**What the task asks**
Using the listing below, output only the lines from the one that contains "Arg2 reached target" through the one that contains "Ala21→Asn altered a", inclusive, exactly as given and without images.

**Extracted material**
######
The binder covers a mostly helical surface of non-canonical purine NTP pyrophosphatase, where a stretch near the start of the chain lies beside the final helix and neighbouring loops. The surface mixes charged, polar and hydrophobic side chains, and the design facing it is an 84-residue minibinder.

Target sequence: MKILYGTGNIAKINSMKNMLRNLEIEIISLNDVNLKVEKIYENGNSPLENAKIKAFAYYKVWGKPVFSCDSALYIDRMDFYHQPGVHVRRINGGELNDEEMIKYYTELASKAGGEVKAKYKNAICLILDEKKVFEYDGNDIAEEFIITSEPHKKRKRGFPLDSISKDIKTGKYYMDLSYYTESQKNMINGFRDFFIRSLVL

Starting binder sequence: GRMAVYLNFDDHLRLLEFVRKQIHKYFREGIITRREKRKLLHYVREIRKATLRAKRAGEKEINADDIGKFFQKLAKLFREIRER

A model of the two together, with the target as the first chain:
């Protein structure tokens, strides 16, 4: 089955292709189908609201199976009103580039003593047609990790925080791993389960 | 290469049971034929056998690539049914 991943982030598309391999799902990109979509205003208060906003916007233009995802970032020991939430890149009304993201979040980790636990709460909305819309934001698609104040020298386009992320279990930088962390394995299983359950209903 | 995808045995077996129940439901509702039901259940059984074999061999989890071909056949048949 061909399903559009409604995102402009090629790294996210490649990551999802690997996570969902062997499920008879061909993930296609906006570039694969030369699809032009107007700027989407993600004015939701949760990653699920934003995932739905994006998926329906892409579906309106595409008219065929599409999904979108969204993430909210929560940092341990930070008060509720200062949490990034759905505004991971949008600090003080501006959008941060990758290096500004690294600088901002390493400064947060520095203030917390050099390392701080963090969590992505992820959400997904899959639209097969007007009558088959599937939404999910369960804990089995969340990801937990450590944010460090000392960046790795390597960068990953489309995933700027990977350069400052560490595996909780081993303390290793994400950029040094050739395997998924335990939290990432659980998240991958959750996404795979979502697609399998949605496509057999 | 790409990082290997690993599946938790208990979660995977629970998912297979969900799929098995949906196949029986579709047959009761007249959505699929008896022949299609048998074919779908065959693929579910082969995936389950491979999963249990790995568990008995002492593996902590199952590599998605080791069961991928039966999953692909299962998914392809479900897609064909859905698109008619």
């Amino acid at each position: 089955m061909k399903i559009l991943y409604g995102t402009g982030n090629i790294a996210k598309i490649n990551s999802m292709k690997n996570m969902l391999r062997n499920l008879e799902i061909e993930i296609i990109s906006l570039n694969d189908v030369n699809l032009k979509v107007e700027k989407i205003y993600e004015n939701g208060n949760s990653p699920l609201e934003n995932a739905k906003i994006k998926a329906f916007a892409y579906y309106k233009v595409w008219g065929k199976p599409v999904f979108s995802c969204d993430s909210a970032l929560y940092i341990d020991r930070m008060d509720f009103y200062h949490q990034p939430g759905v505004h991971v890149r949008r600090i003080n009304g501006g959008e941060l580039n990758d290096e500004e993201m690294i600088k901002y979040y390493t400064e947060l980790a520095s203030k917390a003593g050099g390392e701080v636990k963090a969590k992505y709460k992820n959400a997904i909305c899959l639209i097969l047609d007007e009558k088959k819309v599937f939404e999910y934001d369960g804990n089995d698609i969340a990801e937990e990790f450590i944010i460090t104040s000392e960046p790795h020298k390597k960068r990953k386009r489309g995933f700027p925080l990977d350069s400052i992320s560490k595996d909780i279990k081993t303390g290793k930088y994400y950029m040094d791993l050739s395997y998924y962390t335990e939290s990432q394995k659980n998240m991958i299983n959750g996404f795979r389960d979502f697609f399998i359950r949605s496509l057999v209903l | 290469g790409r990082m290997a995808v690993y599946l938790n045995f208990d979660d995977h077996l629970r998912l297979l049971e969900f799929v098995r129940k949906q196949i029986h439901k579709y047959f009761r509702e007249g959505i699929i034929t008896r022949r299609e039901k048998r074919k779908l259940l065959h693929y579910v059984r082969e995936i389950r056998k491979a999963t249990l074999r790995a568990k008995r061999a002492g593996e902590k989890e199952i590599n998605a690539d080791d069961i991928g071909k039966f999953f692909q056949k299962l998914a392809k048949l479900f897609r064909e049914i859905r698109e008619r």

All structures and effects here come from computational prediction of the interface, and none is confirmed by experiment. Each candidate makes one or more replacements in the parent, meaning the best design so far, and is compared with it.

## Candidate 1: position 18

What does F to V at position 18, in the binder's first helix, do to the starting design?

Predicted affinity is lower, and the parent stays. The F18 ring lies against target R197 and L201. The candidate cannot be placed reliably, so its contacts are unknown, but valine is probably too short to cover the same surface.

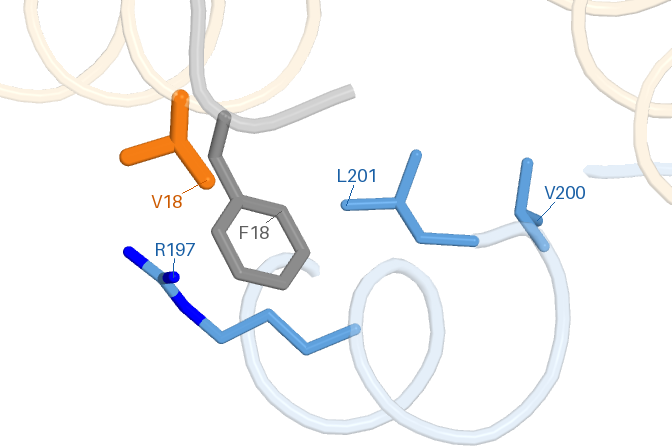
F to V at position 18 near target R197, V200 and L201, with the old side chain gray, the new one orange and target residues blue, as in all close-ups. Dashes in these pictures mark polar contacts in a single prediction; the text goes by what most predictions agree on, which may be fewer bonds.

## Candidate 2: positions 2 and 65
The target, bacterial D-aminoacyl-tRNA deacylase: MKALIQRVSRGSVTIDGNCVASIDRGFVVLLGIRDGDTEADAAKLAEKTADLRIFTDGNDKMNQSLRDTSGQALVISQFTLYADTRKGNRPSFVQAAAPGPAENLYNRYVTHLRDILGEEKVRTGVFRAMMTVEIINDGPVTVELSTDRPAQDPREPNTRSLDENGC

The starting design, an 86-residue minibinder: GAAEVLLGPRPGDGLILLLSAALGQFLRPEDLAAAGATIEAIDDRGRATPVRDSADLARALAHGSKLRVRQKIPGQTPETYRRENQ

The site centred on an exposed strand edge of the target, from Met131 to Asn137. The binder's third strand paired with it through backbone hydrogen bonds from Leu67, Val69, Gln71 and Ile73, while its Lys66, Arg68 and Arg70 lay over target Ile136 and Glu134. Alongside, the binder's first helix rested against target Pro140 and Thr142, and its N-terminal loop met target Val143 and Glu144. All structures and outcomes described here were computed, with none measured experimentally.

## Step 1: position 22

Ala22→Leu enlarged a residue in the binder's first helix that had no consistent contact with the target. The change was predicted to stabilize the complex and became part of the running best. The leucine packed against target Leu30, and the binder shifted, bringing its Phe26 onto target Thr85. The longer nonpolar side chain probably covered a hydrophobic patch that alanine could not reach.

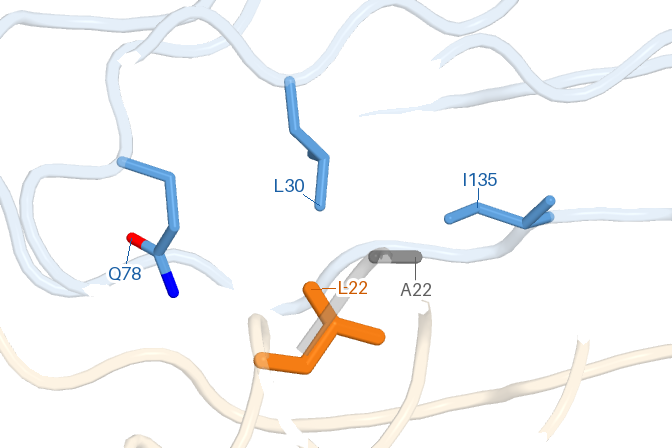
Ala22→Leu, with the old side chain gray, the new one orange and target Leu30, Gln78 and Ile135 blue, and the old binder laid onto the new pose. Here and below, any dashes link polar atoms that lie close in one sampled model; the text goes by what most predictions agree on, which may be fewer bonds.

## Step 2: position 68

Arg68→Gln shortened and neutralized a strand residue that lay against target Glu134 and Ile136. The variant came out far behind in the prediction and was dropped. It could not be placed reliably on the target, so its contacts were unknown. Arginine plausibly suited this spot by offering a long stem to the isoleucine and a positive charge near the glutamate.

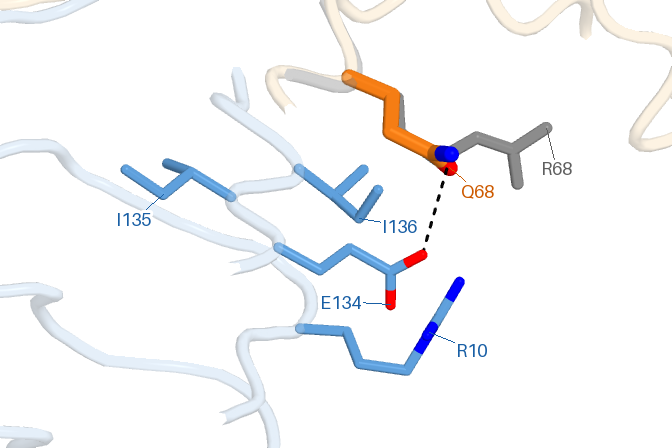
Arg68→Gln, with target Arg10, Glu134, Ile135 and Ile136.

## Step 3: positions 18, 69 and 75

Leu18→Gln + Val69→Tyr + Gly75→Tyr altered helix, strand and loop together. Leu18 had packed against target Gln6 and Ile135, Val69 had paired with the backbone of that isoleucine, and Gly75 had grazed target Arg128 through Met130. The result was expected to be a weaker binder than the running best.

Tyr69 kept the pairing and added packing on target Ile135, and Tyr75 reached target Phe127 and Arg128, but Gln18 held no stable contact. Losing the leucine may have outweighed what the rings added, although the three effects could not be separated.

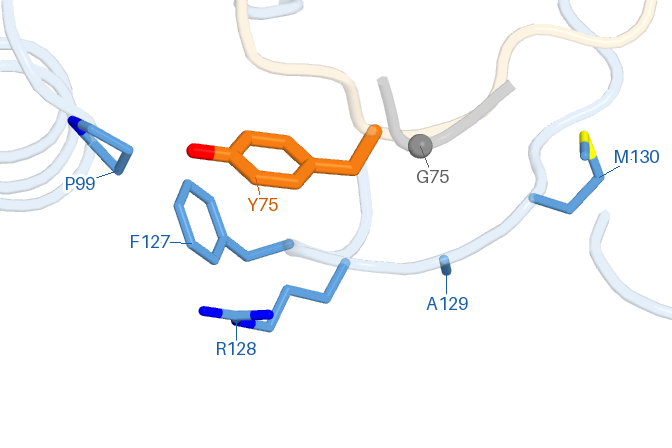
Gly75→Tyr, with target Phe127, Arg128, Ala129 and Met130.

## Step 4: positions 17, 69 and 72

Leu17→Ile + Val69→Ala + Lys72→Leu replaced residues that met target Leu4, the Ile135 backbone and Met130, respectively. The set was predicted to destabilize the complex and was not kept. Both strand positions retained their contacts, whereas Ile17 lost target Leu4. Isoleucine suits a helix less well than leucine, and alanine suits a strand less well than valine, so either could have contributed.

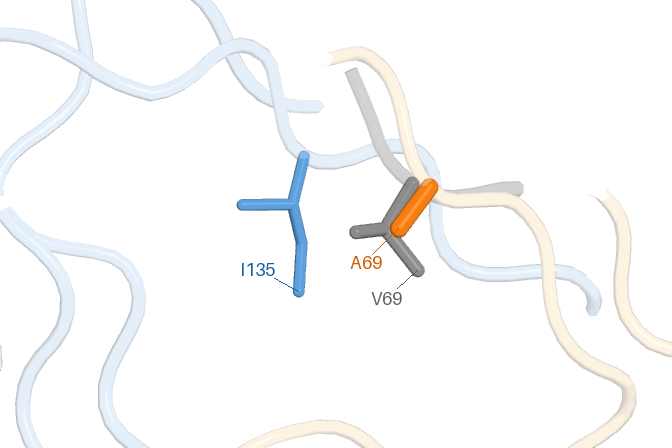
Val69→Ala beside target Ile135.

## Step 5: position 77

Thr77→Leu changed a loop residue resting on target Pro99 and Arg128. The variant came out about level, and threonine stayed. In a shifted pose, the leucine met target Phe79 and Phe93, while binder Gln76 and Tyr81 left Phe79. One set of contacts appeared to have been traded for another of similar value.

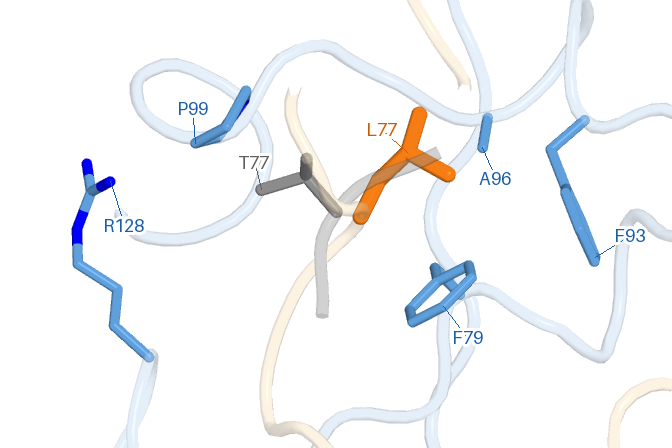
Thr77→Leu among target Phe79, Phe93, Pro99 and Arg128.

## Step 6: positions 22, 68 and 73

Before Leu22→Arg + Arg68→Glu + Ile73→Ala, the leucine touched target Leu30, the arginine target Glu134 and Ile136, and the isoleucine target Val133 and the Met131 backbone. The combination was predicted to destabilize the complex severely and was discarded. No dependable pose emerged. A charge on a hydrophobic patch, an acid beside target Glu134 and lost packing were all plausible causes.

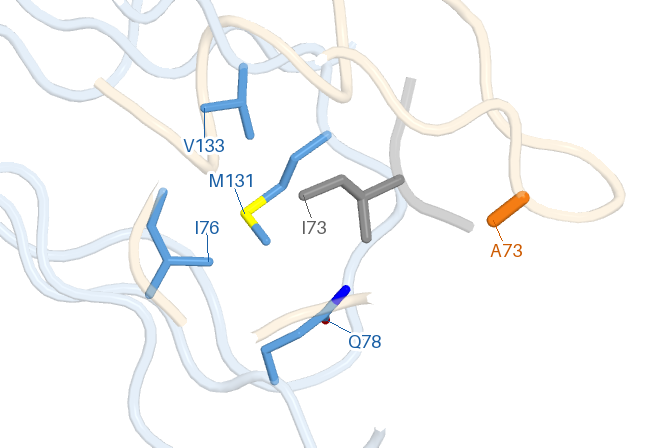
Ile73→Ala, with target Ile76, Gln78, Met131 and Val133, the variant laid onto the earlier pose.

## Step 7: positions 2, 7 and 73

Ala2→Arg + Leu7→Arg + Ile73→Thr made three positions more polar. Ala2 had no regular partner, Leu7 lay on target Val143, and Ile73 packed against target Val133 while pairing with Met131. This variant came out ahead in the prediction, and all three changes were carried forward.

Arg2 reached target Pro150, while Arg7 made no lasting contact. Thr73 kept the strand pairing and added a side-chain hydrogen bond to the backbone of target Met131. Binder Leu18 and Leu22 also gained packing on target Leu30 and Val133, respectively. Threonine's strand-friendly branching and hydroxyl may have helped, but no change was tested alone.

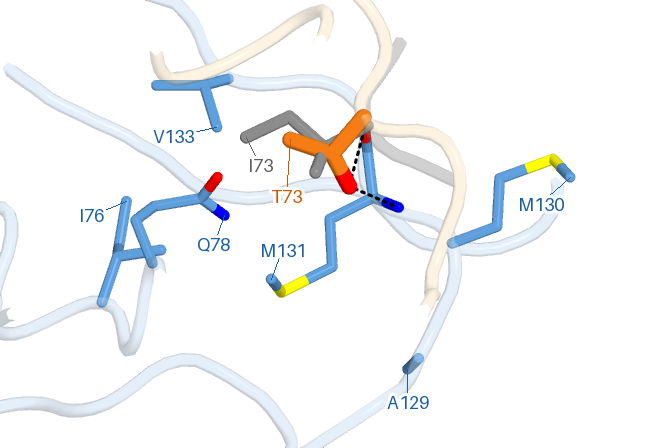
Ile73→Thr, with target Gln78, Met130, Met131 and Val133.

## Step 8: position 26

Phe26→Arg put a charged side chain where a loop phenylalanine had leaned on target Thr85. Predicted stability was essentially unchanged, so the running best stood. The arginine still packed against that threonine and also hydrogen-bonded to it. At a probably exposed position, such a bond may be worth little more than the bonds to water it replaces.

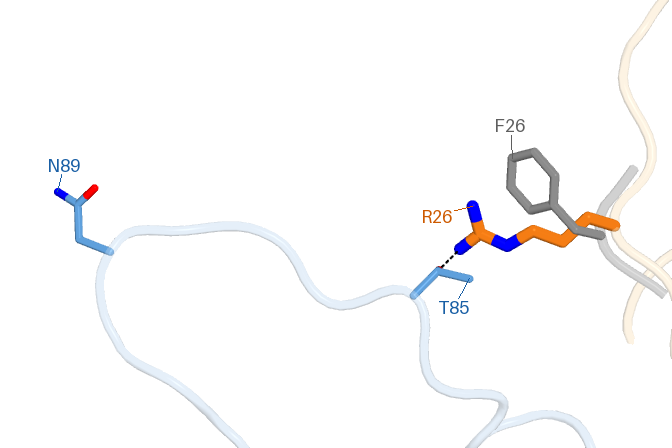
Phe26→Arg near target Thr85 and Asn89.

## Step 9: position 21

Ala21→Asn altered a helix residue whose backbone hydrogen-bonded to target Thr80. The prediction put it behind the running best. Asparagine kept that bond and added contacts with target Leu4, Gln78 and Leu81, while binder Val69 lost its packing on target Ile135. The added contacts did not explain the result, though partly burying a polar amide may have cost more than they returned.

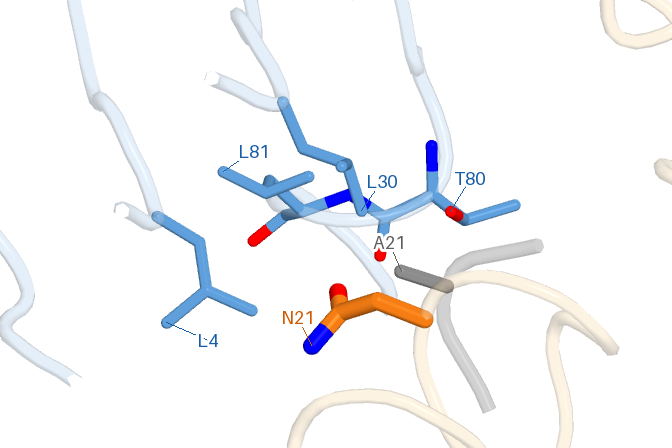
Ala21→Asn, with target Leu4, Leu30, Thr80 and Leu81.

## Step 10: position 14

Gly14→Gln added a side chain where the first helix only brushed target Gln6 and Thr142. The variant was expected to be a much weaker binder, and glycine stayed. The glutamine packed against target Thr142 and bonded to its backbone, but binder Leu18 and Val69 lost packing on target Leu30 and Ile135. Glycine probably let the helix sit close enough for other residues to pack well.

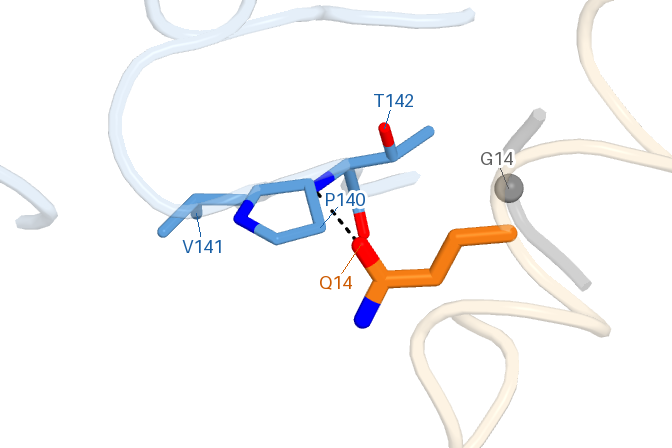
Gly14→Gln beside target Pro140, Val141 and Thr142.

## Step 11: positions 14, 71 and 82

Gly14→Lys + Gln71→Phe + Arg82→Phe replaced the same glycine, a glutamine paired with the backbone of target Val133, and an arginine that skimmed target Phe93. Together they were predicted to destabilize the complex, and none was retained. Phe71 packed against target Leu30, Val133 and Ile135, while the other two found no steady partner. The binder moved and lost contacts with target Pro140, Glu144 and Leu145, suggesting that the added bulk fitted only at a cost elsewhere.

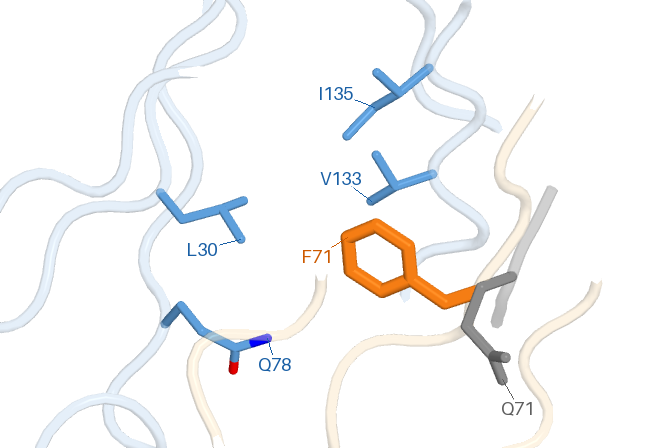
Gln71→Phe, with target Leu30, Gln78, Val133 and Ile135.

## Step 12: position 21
######
**Response to the exercise**
Arg2 reached target Pro150, while Arg7 made no lasting contact. Thr73 kept the strand pairing and added a side-chain hydrogen bond to the backbone of target Met131. Binder Leu18 and Leu22 also gained packing on target Leu30 and Val133, respectively. Threonine's strand-friendly branching and hydroxyl may have helped, but no change was tested alone.

Ile73→Thr, with target Gln78, Met130, Met131 and Val133.

## Step 8: position 26

Phe26→Arg put a charged side chain where a loop phenylalanine had leaned on target Thr85. Predicted stability was essentially unchanged, so the running best stood. The arginine still packed against that threonine and also hydrogen-bonded to it. At a probably exposed position, such a bond may be worth little more than the bonds to water it replaces.

Phe26→Arg near target Thr85 and Asn89.

## Step 9: position 21

Ala21→Asn altered a helix residue whose backbone hydrogen-bonded to target Thr80. The prediction put it behind the running best. Asparagine kept that bond and added contacts with target Leu4, Gln78 and Leu81, while binder Val69 lost its packing on target Ile135. The added contacts did not explain the result, though partly burying a polar amide may have cost more than they returned.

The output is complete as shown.